- Founded: 1919
- Dissolved: 1926
- Merger of: Tiroler Volkspartei Deutschfreiheitliche Partei
- Succeeded by: South Tyrolean People's Party (not legal successor)
- Ideology: German-speaking minority interests Regionalism Autonomism Conservatism Christian democracy (minority) German nationalism (minority) National liberalism (minority)
- Political position: Right-wing
- National affiliation: Lists of Slavs and Germans

= Deutscher Verband =

The Deutscher Verband was a coalition of right-leaning German-speaking political parties that was formed in South Tyrol in 1919 after the region was annexed by Italy.
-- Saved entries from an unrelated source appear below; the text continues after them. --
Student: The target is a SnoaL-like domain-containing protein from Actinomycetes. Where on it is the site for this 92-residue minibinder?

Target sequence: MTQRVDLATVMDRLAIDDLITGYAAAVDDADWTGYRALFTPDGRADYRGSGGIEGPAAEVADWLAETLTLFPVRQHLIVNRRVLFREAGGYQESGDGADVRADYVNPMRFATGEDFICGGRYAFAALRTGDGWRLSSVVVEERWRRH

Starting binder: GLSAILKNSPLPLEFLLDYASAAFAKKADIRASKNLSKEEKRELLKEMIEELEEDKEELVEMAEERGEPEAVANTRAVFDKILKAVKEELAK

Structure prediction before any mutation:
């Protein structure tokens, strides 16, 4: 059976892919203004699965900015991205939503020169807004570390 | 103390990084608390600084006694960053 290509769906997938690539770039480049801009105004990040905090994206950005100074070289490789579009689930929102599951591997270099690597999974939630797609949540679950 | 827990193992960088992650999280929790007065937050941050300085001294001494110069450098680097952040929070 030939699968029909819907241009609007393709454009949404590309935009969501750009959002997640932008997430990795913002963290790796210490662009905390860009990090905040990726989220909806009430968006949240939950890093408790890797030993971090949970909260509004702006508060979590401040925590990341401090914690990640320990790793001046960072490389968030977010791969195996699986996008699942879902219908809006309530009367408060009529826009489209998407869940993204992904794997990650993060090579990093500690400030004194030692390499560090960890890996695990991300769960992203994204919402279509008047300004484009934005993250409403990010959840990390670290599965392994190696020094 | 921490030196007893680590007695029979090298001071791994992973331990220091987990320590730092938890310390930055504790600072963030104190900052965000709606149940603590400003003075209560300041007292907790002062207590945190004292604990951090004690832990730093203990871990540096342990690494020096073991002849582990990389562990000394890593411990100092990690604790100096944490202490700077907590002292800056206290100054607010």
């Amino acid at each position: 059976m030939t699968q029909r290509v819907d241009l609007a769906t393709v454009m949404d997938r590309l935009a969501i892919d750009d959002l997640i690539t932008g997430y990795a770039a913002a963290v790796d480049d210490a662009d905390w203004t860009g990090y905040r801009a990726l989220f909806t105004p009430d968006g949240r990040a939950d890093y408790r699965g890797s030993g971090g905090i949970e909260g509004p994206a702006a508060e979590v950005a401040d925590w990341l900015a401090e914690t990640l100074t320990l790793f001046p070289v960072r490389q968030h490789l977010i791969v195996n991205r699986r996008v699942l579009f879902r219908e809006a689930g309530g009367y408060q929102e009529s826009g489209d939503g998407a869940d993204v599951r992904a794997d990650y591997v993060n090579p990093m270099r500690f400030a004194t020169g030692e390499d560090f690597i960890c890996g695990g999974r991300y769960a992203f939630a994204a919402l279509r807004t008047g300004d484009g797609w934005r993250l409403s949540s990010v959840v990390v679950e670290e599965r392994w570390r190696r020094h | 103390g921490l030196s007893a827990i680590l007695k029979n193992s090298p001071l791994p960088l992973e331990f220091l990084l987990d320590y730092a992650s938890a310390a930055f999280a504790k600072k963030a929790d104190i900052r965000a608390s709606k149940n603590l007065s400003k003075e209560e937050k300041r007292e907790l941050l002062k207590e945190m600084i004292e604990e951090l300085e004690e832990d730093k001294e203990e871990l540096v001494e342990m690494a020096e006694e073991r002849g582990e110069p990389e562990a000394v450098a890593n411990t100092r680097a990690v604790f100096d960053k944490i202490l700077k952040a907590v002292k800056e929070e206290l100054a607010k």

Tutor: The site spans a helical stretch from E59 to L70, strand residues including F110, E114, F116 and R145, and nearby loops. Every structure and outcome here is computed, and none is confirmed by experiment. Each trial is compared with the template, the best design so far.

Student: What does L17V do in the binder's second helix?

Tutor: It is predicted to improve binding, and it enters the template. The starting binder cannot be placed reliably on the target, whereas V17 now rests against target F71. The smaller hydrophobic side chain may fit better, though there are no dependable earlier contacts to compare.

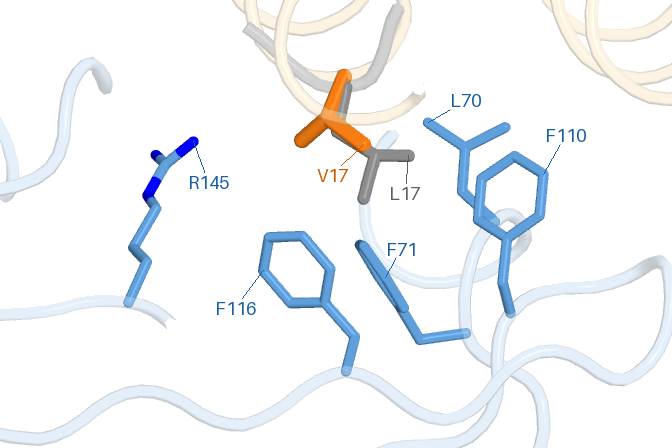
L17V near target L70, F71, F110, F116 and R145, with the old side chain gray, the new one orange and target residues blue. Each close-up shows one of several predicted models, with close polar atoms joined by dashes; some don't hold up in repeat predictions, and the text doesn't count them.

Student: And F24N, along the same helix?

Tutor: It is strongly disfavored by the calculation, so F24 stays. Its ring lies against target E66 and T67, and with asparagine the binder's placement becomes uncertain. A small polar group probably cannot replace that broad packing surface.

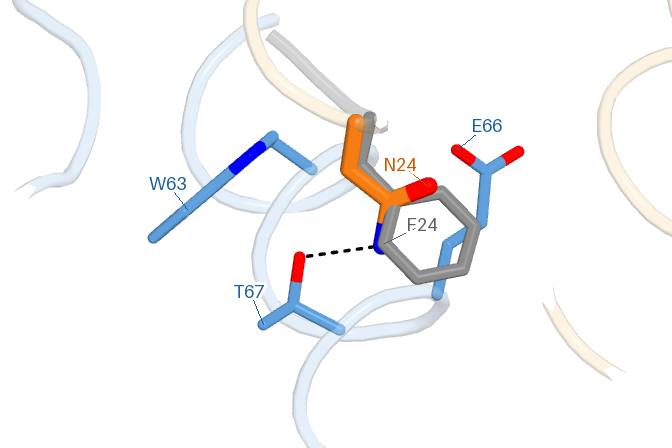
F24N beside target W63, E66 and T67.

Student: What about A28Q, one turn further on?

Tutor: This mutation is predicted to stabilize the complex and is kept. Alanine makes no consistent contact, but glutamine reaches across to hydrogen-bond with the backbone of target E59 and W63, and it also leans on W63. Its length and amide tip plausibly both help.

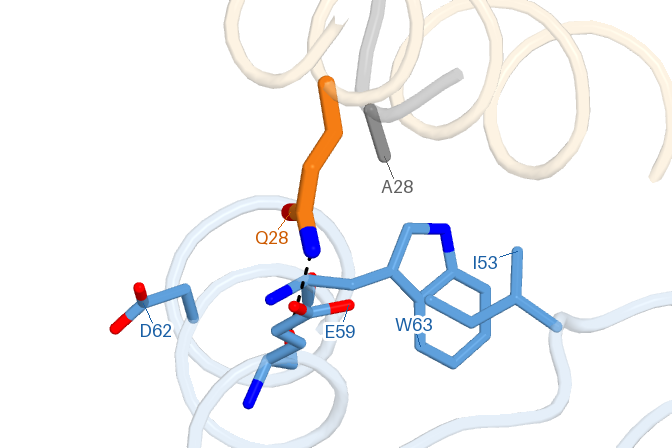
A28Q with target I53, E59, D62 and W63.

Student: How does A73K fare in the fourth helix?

It was a merger of the Catholic Tiroler Volkspartei and the national liberal Deutschfreiheitliche Partei. The German-speaking Social Democrats joined with the Italian Socialist Party.

At the 1921 Italian general election the coalition won 90% of the vote and elected all four of the deputies that were allotted to the region. The first leader of the Deutscher Verband was Eduard Reut-Nicolussi. In 1923 he was replaced by the lawyer Karl Tinzl. The most important press organ of the DV, until its prohibition, was the Tiroler (after 1923, Der Landsmann).

The DV as banned along with the rest of the non-Fascist parties in 1926. After 1945, the political tradition of the DV was continued by the South Tyrolean People's Party, which had the same leaders, and also used the edelweiss as its election symbol.